### Task to carry out
Find each line in the records below that contains the word "onto", and copy it out.

### Data entries
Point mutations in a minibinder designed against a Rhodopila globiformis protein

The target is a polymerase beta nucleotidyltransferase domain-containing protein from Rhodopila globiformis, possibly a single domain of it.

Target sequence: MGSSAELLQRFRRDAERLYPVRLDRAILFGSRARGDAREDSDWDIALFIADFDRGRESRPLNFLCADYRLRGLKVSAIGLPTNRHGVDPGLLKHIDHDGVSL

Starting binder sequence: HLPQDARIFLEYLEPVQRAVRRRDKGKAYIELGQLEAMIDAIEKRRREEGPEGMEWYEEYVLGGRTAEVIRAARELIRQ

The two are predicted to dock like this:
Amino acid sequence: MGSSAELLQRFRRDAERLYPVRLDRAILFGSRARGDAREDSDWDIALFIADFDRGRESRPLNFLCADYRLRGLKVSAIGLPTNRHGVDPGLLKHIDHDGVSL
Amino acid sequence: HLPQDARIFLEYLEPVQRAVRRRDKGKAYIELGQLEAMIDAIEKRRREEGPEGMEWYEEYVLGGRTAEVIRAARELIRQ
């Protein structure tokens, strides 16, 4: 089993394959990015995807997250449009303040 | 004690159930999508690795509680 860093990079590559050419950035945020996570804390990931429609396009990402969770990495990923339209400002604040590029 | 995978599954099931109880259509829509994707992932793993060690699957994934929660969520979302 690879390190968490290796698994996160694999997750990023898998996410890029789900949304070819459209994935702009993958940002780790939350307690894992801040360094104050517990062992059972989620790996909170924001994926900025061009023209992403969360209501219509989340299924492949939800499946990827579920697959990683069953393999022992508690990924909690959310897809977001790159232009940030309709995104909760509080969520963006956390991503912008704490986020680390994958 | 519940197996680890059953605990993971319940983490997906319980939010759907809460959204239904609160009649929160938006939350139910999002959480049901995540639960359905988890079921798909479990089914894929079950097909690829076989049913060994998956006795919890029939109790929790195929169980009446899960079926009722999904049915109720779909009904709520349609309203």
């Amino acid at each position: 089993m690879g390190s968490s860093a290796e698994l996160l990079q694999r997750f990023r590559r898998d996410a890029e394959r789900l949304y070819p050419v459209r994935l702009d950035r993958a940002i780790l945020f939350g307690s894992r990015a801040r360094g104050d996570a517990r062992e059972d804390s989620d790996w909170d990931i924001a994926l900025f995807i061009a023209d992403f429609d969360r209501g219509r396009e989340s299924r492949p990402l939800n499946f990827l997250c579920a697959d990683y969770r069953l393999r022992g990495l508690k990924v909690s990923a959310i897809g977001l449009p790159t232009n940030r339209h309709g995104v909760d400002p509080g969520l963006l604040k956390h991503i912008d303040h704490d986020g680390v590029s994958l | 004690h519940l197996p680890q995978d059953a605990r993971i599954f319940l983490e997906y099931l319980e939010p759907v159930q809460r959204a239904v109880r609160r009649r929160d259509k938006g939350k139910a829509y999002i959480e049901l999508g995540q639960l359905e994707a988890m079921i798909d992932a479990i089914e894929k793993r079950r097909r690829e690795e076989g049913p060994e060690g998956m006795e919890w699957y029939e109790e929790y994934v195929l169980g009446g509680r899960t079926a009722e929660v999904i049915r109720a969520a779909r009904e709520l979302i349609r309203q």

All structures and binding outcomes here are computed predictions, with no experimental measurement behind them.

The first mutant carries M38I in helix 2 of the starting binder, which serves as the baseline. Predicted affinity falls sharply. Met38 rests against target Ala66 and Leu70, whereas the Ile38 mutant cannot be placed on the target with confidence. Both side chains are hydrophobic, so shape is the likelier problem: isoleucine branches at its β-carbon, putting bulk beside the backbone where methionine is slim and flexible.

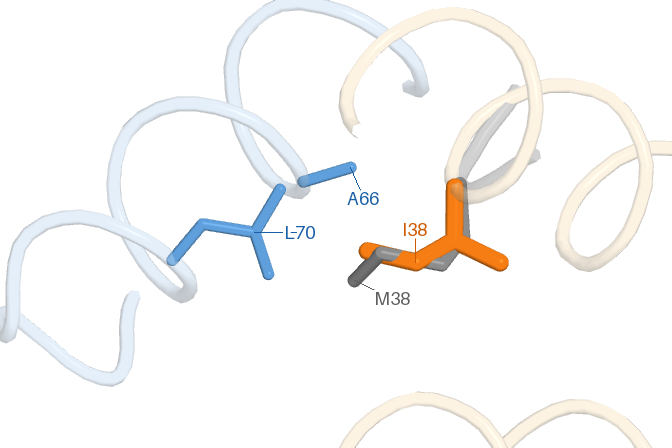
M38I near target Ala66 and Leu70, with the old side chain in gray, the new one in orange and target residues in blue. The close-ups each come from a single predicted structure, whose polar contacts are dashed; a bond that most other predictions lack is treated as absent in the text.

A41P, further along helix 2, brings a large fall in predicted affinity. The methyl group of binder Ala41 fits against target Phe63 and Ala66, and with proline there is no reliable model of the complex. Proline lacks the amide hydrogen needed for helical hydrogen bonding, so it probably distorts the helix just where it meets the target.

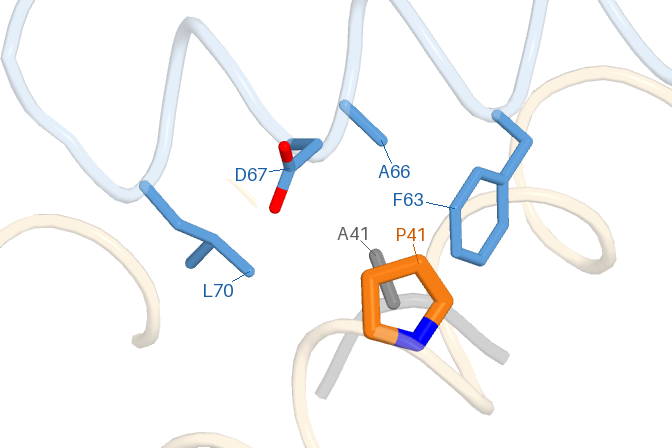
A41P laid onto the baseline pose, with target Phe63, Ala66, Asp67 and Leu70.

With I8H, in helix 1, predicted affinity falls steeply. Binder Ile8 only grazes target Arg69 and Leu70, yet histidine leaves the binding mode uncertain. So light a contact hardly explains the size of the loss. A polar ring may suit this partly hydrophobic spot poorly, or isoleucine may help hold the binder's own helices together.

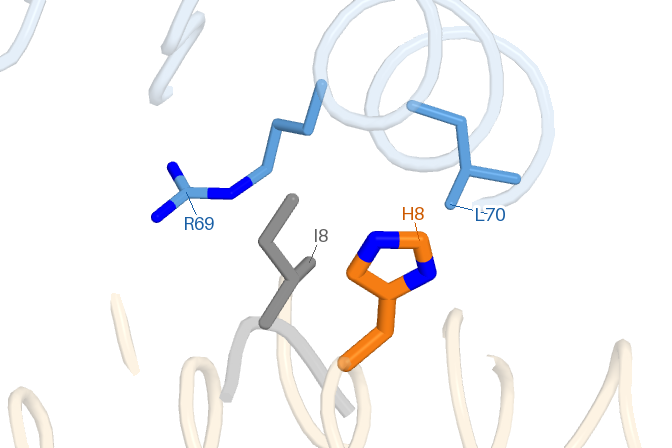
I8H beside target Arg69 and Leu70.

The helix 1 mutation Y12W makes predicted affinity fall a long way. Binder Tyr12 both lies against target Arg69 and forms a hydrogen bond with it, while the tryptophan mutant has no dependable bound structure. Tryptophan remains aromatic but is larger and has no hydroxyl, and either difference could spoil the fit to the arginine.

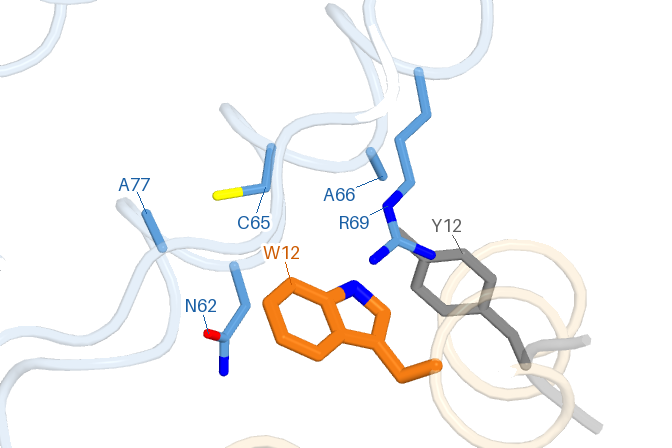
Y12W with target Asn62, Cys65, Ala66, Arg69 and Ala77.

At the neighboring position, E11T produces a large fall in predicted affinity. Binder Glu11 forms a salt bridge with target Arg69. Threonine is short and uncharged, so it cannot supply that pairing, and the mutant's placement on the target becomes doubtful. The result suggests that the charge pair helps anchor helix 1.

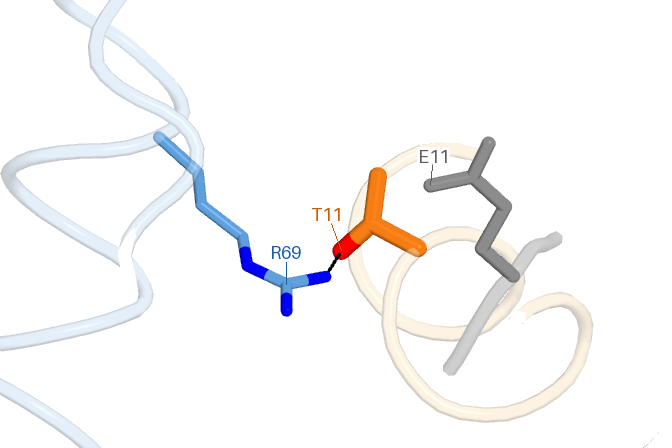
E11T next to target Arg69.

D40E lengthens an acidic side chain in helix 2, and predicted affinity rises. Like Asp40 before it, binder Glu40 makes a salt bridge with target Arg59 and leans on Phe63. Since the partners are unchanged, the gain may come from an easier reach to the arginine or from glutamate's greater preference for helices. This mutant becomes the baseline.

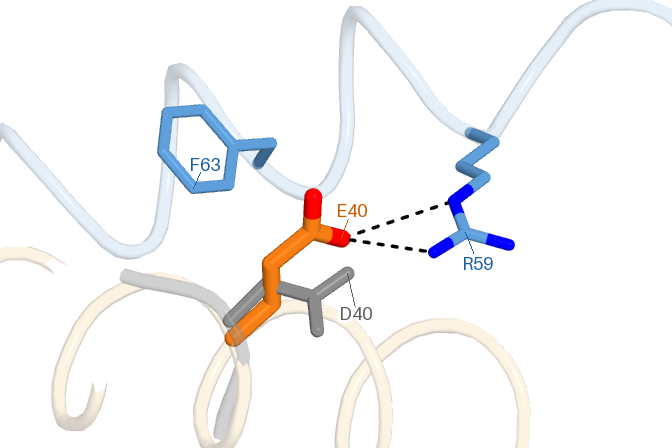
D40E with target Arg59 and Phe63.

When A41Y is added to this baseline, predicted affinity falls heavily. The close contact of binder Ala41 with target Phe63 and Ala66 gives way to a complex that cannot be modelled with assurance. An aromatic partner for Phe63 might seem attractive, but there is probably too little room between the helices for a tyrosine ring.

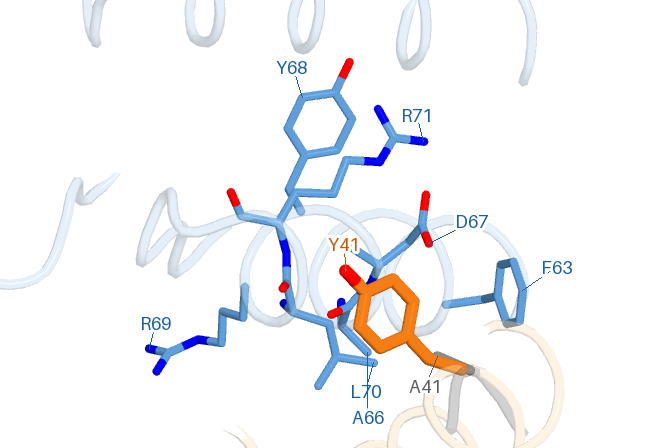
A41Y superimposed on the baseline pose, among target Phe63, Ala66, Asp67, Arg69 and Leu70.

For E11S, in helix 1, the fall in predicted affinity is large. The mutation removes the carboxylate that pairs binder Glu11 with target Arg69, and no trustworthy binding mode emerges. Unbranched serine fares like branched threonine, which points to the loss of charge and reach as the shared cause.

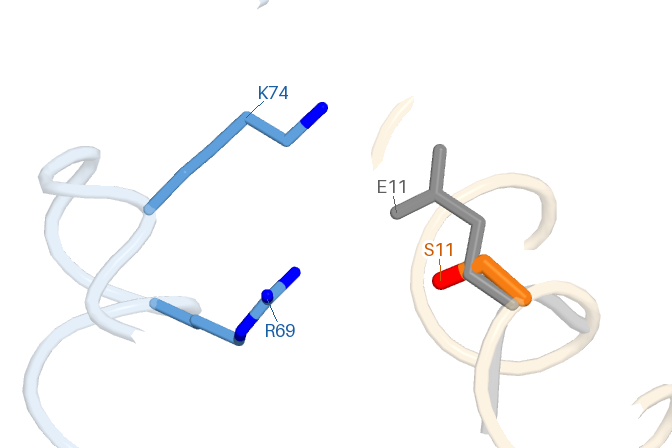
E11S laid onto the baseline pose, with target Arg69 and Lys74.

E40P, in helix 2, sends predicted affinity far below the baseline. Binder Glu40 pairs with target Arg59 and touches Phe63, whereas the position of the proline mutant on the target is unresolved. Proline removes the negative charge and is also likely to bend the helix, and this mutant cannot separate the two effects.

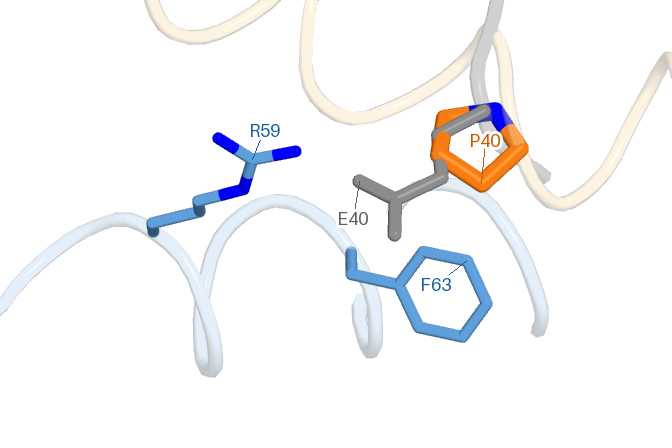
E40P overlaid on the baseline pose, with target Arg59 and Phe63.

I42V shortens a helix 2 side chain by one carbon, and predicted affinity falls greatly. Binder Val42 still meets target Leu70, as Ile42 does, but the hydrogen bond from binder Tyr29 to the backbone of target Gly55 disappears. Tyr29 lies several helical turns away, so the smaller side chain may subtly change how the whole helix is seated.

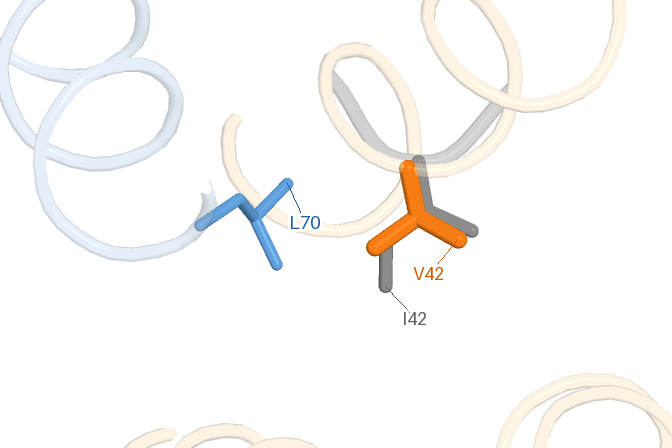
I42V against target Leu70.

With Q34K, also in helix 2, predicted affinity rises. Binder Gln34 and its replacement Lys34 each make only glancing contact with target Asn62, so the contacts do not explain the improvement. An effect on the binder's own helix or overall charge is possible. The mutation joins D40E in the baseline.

### Answer for this exercise
A41P laid onto the baseline pose, with target Phe63, Ala66, Asp67 and Leu70.
E11S laid onto the baseline pose, with target Arg69 and Lys74.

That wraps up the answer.